Create separate file folders. The next step in preparing for the implementation of the tracking and locating effort is to create a separate file folder for each client: a case file. Each case file will contain a Locator Form, a Tracking Log, database search results, and any miscellaneous materials regarding the client. (See Appendix A for examples.) When the locating efforts commence, the files are organized according to the status of the client, and then alphabetically sorted. The process begins with all client files having the same status of "Not activated." After the first follow-up letter is sent to the "best mailing address" on the Locator Form or Abstractor Form, the client's file is activated. Any contact or attempted contact with a client means a change to the case file on the client's status.

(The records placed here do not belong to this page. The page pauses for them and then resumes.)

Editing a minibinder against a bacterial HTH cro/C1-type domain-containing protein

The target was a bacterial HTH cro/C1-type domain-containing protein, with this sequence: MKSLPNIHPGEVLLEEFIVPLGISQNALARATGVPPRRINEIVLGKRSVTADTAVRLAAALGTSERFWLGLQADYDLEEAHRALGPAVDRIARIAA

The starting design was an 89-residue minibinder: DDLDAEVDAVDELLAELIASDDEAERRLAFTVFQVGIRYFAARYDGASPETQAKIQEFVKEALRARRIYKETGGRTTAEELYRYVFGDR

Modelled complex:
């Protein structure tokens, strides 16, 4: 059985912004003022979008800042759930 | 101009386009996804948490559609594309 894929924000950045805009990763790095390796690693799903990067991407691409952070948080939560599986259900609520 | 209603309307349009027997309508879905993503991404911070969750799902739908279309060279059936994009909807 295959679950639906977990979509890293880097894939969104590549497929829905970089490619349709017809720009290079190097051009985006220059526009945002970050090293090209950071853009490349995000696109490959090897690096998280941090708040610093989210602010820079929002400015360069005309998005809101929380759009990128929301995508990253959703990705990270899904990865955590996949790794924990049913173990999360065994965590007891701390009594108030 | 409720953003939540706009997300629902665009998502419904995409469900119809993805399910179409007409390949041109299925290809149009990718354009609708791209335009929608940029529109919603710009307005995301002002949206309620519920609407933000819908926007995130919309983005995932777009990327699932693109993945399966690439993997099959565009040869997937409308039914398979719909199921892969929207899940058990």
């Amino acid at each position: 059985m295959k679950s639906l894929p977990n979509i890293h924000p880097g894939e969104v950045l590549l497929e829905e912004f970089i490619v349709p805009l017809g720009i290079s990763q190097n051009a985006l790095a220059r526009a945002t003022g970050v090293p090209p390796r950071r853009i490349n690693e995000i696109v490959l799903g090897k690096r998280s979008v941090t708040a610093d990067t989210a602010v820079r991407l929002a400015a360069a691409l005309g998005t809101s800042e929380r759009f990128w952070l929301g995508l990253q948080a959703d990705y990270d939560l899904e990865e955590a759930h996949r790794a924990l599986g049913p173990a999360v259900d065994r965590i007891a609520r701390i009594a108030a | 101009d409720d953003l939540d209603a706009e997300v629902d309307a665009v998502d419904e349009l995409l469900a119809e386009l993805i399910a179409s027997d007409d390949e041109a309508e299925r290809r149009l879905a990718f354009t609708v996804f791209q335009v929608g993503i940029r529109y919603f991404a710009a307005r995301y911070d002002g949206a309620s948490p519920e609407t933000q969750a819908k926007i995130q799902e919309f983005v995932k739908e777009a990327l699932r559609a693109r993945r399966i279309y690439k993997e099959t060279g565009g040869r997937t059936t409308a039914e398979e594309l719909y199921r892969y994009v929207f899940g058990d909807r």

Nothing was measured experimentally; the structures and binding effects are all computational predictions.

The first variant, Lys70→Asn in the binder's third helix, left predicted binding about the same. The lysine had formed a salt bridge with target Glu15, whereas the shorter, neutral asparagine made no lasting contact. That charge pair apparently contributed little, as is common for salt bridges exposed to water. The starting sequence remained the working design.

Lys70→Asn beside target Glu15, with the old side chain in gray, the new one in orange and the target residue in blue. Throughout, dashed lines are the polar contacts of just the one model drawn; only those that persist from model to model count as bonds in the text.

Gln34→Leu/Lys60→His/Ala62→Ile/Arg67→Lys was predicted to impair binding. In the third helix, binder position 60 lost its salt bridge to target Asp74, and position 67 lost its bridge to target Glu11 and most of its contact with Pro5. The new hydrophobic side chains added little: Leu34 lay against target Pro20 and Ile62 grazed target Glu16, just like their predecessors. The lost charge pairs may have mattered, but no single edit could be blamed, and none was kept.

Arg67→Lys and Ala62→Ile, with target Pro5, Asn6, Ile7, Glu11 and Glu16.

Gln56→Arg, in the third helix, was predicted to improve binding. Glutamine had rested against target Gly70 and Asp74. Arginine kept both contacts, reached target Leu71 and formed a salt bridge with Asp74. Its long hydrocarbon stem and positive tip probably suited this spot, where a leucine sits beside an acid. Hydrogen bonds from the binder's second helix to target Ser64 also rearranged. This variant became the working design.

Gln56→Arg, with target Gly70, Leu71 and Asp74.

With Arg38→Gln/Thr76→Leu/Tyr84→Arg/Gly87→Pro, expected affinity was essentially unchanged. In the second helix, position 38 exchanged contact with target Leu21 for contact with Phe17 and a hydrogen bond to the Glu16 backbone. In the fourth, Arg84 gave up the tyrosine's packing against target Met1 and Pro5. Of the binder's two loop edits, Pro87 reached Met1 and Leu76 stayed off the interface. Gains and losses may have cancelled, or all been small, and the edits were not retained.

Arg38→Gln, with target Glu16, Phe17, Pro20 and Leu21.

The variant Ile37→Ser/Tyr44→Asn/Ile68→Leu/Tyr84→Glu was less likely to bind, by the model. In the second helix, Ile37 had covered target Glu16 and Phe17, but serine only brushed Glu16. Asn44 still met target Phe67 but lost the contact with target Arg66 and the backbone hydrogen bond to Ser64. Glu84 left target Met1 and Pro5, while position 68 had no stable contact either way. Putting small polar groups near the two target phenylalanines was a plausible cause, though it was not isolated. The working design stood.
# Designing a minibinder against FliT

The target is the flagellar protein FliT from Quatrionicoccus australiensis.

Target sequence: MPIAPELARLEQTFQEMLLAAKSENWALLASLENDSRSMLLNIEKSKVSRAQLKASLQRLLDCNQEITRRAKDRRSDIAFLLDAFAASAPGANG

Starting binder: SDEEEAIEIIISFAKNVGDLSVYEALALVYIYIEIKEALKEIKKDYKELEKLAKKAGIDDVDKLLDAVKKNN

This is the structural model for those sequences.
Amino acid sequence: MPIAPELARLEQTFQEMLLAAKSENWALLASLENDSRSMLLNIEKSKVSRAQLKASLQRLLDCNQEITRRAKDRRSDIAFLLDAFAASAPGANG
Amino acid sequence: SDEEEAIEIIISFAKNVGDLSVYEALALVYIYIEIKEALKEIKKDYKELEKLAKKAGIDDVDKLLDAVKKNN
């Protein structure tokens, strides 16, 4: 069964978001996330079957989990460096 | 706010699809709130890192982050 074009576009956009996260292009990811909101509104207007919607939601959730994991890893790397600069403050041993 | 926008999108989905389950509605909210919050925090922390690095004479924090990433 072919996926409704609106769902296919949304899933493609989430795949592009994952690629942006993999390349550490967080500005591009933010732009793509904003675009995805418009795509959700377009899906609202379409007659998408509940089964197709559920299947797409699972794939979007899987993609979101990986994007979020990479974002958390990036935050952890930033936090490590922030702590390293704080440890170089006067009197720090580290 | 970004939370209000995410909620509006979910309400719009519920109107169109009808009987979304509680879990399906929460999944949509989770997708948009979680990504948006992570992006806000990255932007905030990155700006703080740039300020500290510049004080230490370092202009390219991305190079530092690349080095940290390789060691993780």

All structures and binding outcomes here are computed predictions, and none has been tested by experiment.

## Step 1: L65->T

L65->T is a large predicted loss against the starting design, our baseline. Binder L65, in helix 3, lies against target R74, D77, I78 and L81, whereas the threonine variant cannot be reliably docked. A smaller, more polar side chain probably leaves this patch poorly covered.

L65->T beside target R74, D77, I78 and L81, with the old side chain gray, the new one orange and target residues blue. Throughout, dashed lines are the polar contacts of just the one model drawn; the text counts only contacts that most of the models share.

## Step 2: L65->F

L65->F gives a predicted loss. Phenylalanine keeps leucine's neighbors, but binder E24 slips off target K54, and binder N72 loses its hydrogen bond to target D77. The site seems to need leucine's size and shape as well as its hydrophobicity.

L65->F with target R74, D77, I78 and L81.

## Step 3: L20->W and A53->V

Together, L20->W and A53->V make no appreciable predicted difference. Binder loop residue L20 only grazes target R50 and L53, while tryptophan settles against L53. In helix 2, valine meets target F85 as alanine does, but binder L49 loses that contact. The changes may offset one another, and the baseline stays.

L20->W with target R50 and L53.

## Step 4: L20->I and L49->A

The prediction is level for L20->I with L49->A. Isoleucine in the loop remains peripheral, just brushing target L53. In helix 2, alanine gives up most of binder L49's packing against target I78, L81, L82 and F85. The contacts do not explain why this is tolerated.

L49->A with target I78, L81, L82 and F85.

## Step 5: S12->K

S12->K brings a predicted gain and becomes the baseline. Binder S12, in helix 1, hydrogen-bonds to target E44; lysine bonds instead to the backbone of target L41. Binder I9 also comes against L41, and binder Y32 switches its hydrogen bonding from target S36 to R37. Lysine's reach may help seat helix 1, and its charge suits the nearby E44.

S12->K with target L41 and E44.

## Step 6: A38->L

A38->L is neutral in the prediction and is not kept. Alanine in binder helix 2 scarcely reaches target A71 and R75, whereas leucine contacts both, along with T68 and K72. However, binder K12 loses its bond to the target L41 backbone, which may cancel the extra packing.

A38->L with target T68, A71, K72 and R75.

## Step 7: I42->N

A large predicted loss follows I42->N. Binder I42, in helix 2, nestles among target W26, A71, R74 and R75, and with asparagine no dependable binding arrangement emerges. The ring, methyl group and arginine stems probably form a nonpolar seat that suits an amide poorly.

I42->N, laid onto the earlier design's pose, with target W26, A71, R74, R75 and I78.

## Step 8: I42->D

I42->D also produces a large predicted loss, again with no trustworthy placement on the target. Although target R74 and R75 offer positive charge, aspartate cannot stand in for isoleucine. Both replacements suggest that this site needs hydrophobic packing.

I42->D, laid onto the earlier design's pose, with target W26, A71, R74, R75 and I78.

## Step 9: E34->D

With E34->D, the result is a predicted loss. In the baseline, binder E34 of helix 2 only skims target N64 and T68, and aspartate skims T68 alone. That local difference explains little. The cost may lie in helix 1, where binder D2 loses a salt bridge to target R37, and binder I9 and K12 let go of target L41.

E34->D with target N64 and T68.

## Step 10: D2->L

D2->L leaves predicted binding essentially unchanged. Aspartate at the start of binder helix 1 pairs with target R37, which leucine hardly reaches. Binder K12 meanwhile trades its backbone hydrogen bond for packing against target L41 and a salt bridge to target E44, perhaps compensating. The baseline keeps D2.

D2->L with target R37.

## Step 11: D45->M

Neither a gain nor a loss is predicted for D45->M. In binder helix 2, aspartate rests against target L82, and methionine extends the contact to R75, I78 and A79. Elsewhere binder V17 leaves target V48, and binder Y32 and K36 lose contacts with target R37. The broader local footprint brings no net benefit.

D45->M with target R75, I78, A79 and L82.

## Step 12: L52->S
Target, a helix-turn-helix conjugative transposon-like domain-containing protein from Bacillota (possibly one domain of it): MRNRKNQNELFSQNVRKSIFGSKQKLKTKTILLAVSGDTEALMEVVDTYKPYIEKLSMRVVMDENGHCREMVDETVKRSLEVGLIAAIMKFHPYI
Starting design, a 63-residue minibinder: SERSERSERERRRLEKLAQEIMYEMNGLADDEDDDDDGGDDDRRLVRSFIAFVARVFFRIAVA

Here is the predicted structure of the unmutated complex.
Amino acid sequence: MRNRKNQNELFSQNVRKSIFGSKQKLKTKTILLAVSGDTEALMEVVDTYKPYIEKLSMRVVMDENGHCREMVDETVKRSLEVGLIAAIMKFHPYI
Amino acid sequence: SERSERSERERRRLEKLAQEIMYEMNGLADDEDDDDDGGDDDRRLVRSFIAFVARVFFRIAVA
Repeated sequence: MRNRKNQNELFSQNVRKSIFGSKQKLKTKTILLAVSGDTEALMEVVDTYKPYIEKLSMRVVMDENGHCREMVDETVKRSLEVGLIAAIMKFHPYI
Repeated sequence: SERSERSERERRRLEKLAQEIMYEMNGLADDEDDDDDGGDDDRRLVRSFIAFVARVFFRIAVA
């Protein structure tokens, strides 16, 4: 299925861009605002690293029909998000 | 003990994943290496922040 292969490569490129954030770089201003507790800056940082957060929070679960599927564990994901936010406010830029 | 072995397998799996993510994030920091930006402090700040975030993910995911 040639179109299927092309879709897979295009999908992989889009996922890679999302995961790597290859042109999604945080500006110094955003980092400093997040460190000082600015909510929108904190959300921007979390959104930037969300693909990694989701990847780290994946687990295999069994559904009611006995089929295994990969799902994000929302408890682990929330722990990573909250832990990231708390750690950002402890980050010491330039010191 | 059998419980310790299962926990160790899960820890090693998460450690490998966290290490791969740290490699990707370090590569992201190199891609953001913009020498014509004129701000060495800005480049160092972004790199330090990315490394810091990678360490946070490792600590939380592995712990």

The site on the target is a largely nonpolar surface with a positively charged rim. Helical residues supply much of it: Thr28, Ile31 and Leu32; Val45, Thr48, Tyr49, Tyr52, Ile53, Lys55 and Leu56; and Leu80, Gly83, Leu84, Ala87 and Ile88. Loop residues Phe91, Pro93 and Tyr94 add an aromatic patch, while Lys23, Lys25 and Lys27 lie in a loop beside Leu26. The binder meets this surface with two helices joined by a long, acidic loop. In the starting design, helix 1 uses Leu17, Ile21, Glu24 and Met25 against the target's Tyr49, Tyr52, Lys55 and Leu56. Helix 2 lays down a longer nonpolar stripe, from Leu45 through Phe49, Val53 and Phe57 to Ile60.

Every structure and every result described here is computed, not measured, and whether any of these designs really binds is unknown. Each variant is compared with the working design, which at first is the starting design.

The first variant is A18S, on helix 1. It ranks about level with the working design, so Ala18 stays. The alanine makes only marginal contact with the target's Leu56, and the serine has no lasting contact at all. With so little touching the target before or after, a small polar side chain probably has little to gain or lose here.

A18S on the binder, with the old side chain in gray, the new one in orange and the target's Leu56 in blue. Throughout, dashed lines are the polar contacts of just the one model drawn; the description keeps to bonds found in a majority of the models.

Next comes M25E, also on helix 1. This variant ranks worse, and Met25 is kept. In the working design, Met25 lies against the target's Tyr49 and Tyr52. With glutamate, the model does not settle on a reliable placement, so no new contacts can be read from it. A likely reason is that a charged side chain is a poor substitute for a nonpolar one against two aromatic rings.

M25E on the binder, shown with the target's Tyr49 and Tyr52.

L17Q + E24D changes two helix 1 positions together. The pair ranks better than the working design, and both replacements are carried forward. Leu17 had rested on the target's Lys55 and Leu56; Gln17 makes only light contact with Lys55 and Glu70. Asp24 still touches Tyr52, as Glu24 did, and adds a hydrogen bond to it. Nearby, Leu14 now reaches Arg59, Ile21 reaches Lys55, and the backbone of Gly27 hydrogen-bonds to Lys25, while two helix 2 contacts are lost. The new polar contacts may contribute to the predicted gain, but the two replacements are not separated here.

It might be helpful to arrange the files in these or similar categories:

  • Contacted
  • Scheduled
  • No-Show
  • Located, Not Interviewed
  • Incarcerated
  • Out-of-Area
  • Out-of-State
  • In Hospital/Treatment/Hospice
  • Difficult to Locate
  • Passive Refusal (try again later)
  • Final Refusal
  • Deceased

Documenting the Procedures

Staff must document all tracking activities in the specially created tracking file to be included in the case file for each client. On each client's tracking log:

  • Record dates and descriptions of all actions taken
  • Log in letters that are returned
  • Log in new information on client
  • Make notes on any new leads to follow

This file will document any correspondence sent, telephone attempts, street locating efforts, incoming calls, requests submitted to government agencies or other sources of information, and any other miscellaneous information that is discovered about the client (see sample logs in Appendix A). The documenting procedure is actually a process of constructing a personal history for a client. When a history is carefully constructed and documented, it can provide a tremendous wealth of information to locate the client. Upon reviewing a complete and current file, the fragmented bits of information may fall into place and new leads appear regarding a client's whereabouts. Additionally, keeping a client tracking and locating file complete and current reduces redundancy, helps to avoid bothering sources with unnecessary repeated contacts, and allows other staff members to work effectively with the file. At any time, a staff member not familiar with a specific case should be able to identify the next step in tracking a client based on the efforts described in the client file.

Tracking Steps

If you have plenty of lead time before the follow-up contact, the most cost-effective way to track clients is to thoroughly exhaust one, low-cost approach for all clients (e.g., mass mailings) before proceeding on to other approaches (e.g., telephone calls). In practice, however, this approach is not always the most prudent because it is impossible to predict which approach will be successful with a particular client. Therefore, multiple efforts must proceed simultaneously. We suggest that actions be performed in the "sets" listed below:

For all clients, first:

  • Mail correspondence to all known addresses
  • Call all phone numbers listed for client and named contacts
  • Request DMV, arrest, and other available official records
  • Search phone books and Web-based White Pages for updated telephone numbers and addresses of clients and all potential contacts
  • Review local jail and prison inmate listings weekly

If all of the above are unsuccessful, then:

  • Review returned correspondence for address updates
  • Send an additional letter to any address from which mail was not returned
  • Obtain more detailed records on prior treatment, arrests, or medical/psychiatric hospital stays to review for potential contact sources
  • Review files from custody facilities to obtain a list of visitors to your client during periods of incarceration, then contact these people
  • Submit credit report searches

NOTE: The Tracking Log is a very important tool. It keeps you from duplicating effort and it helps you to decide on the most productive options. Both it and the Locator Form should be carefully studied so that the best next step can be formulated.

After trying all the techniques listed above: Go doorknocking. Of course, all these steps may have to be repeated numerous times before you are successful. Be persistent!